Detached shock past a blunt body

TL;DR

This paper investigates the formation and shape of detached shocks around a blunt body in supersonic flow, proving the existence of convex detached shocks for high Mach numbers and convex bodies.

Contribution

It constructs a detached shock solution for the steady Euler system around a blunt body and proves its convexity under high Mach number conditions.

Findings

Existence of detached shock solutions for high Mach numbers.

Detached shocks form convex curves around the blunt body.

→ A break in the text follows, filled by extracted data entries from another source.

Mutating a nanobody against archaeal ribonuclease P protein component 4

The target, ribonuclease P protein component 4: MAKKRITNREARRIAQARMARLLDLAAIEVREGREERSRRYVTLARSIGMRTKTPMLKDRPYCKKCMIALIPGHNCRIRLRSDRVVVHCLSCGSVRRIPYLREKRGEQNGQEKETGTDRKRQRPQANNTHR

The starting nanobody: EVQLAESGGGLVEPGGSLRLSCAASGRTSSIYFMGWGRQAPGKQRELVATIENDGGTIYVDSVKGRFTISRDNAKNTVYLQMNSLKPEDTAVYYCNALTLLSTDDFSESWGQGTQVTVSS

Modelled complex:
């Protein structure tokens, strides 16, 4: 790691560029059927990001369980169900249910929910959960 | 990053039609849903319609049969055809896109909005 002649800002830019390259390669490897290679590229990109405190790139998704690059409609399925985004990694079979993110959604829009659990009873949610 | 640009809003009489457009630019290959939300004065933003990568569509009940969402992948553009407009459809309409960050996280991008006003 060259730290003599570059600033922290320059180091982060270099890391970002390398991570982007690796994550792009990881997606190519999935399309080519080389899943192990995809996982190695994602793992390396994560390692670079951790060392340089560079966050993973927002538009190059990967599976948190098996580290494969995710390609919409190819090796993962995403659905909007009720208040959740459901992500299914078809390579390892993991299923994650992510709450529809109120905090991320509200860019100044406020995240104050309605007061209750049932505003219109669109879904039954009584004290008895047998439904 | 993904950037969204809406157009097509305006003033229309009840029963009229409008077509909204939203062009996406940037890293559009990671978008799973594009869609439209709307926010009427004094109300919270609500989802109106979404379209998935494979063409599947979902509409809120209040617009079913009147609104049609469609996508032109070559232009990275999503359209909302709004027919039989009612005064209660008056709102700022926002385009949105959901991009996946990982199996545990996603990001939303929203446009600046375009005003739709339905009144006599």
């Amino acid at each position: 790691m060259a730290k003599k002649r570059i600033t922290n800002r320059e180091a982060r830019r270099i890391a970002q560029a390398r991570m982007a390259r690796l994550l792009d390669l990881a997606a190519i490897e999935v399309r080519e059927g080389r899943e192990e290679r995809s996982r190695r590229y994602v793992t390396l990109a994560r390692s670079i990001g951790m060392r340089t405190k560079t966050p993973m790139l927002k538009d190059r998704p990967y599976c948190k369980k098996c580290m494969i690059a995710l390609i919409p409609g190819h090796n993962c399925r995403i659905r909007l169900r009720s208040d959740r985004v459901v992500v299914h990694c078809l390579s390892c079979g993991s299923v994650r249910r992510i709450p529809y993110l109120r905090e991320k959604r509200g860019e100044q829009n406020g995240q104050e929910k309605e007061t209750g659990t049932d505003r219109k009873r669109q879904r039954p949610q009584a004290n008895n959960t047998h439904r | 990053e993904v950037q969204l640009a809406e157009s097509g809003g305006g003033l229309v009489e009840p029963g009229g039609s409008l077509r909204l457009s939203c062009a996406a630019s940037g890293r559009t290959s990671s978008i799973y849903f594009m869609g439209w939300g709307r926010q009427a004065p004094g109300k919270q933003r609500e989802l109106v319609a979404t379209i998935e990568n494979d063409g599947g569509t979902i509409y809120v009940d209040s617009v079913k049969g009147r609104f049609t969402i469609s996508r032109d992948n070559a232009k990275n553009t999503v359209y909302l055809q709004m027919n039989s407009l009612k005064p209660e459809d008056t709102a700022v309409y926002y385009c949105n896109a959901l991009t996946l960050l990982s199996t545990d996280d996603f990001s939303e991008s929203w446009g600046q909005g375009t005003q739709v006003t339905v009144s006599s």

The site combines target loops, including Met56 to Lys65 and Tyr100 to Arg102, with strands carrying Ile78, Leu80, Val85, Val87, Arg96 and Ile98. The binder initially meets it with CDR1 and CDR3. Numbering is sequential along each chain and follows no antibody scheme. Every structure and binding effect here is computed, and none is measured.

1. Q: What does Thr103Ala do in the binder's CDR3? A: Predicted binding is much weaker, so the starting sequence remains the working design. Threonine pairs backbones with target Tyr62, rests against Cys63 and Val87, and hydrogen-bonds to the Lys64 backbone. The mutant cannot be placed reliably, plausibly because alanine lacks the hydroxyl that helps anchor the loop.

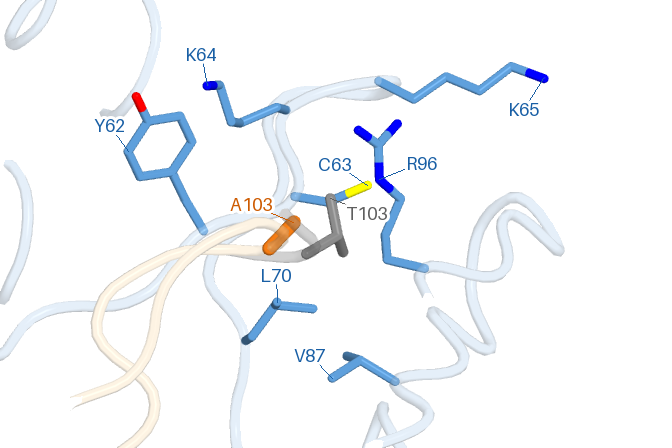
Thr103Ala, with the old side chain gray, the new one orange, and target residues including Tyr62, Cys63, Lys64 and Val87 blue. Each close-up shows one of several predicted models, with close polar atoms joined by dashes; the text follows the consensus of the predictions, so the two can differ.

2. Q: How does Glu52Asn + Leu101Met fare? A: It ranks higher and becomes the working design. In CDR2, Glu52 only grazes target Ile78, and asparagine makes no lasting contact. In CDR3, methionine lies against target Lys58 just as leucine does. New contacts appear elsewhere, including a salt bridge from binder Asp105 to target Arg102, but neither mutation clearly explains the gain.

Strong shock solutions satisfy entropy conditions.

Abstract

In $\R^2$, a symmetric blunt body $W_b$ is fixed by smoothing out the tip of a symmetric wedge $W_0$ with the half-wedge angle $\theta_w\in (0, \frac{\pi}{2})$. We first show that if a horizontal supersonic flow of uniform state moves toward $W_0$ with a Mach number $M_{\infty}>1$ sufficiently large, %depending on $\theta_w$, then there exist two shock solutions, {\emph{a weak shock solution and a strong shock solution}}, with the shocks being straight and attached to the tip of the wedge $W_0$. Such shock solutions are given by a shock polar analysis, and they satisfy entropy conditions. The main goal of this work is to construct a detached shock solution of the steady Euler system for inviscid compressible irrotational flow in $\R^2\setminus W_b$. In particular, we seek a shock solution with the far-field state being the strong shock solution obtained from the shock polar analysis. Furthermore, we prove that the detached shock forms a convex curve around the blunt body $W_b$ if the Mach number of the incoming supersonic flow is sufficiently large, and if the boundary of $W_b$ is convex.